According to the Association for Assistance to Political Prisoners of Burma – a monitoring group formed by political prisoners in exile now based in Thailand – more than 5,000 people are currently in detention and 873 people have been killed since the start of the coup.

Artingstoll said it was difficult to describe seeing the country implode in 100 days: “Nothing happened the first week, I think people were too shocked to react. Then came mass protests across the country, with millions marching through the streets. The atmosphere was like a giant festival, everyone was so united, and so together.

But things got very dark. Artingstoll said the government responded by releasing 20,000 prisoners in Yangon, who were reportedly given explicit instructions to disturb the peace. In response, citizens formed night watches, taking turns staying awake through the night to protect their neighborhoods.
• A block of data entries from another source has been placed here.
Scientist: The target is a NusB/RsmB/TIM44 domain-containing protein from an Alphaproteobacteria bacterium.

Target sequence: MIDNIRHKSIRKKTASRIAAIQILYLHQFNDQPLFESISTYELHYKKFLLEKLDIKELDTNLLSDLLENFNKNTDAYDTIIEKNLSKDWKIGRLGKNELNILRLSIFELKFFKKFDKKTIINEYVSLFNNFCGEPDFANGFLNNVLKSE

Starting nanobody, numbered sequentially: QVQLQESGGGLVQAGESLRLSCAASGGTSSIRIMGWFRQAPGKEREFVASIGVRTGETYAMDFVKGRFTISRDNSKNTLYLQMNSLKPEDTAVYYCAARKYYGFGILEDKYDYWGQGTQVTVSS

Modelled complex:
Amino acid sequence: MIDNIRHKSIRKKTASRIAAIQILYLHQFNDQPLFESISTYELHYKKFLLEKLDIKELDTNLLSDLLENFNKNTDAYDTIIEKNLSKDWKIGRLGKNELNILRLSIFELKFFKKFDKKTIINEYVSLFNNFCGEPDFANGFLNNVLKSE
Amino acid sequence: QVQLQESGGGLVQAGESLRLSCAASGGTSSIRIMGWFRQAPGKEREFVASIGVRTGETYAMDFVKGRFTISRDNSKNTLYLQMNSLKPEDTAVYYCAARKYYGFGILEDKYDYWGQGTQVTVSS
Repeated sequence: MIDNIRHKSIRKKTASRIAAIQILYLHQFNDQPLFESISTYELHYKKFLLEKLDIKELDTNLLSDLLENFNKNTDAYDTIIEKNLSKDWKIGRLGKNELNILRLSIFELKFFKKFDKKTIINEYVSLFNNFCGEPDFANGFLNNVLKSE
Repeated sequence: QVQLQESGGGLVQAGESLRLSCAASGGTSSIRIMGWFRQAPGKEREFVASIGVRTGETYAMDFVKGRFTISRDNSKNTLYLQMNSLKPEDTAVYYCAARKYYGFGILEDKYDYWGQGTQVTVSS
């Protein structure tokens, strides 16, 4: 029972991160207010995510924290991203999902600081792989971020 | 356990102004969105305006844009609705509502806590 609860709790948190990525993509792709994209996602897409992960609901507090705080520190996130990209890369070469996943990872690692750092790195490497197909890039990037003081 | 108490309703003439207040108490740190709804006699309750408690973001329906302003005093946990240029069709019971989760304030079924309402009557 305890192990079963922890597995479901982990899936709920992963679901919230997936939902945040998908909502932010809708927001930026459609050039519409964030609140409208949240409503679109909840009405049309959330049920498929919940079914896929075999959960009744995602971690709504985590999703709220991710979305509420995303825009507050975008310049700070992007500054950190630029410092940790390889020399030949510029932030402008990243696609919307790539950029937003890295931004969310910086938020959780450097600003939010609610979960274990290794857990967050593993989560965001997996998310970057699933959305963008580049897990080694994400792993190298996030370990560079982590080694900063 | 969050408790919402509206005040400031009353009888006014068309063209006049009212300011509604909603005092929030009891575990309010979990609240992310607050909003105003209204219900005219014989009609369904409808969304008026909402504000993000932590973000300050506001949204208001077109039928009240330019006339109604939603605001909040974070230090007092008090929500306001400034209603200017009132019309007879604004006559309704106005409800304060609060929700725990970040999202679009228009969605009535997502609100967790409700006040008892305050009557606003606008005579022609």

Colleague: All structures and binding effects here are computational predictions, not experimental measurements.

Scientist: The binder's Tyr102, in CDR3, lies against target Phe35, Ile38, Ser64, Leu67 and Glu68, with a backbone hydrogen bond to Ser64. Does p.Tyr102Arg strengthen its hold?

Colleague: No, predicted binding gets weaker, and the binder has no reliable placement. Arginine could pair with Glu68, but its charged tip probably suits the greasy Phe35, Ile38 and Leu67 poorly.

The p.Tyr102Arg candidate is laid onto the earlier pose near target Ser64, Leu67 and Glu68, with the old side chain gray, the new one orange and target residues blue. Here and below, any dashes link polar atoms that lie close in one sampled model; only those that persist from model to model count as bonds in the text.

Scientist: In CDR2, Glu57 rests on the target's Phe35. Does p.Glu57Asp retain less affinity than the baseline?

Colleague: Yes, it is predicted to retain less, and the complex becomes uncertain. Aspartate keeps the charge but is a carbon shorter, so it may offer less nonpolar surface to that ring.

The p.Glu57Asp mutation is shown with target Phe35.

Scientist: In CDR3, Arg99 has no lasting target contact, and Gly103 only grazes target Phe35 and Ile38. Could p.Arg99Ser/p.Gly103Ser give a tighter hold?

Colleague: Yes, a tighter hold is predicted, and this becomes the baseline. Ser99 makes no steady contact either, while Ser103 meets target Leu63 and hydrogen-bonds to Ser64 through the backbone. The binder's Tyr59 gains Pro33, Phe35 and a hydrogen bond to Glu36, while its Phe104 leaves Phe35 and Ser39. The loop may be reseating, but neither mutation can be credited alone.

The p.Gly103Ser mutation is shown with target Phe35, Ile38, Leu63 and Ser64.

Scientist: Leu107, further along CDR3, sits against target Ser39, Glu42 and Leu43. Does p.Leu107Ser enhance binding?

“People started being abducted in the middle of the night, their bodies later returned with their faces disfigured from the beatings and their organs missing,” he said. Signing time. “Security forces started shooting at protesters trying to protect themselves with hand-made riot shields. I have lost count of how many people I have seen die. It was a premeditated campaign of state terrorism – there is no other way to describe it.

Artingstoll said he had previously discussed with friends whether or not he should leave Myanmar on the day of his arrest. They spoke of all the suffering there had already been – and how much more was to come.

“I reluctantly realized that I had to leave,” he said. “I had to leave because my head and the situation were just too messed up. I should have left months ago, but I stayed in solidarity, leaving was like a sign of defeat.

He said he saw many people flee the city for the jungle so that they could receive military training from opposition groups and take up arms against the junta government. In April, a United Nations official warned that the country was on the brink of a “full-fledged conflict.”

Artingstoll has since fled Myanmar and is currently staying in Bangkok. He said he would like to return there someday as it has become his home, but he doesn’t think it will be safe to do so for long enough.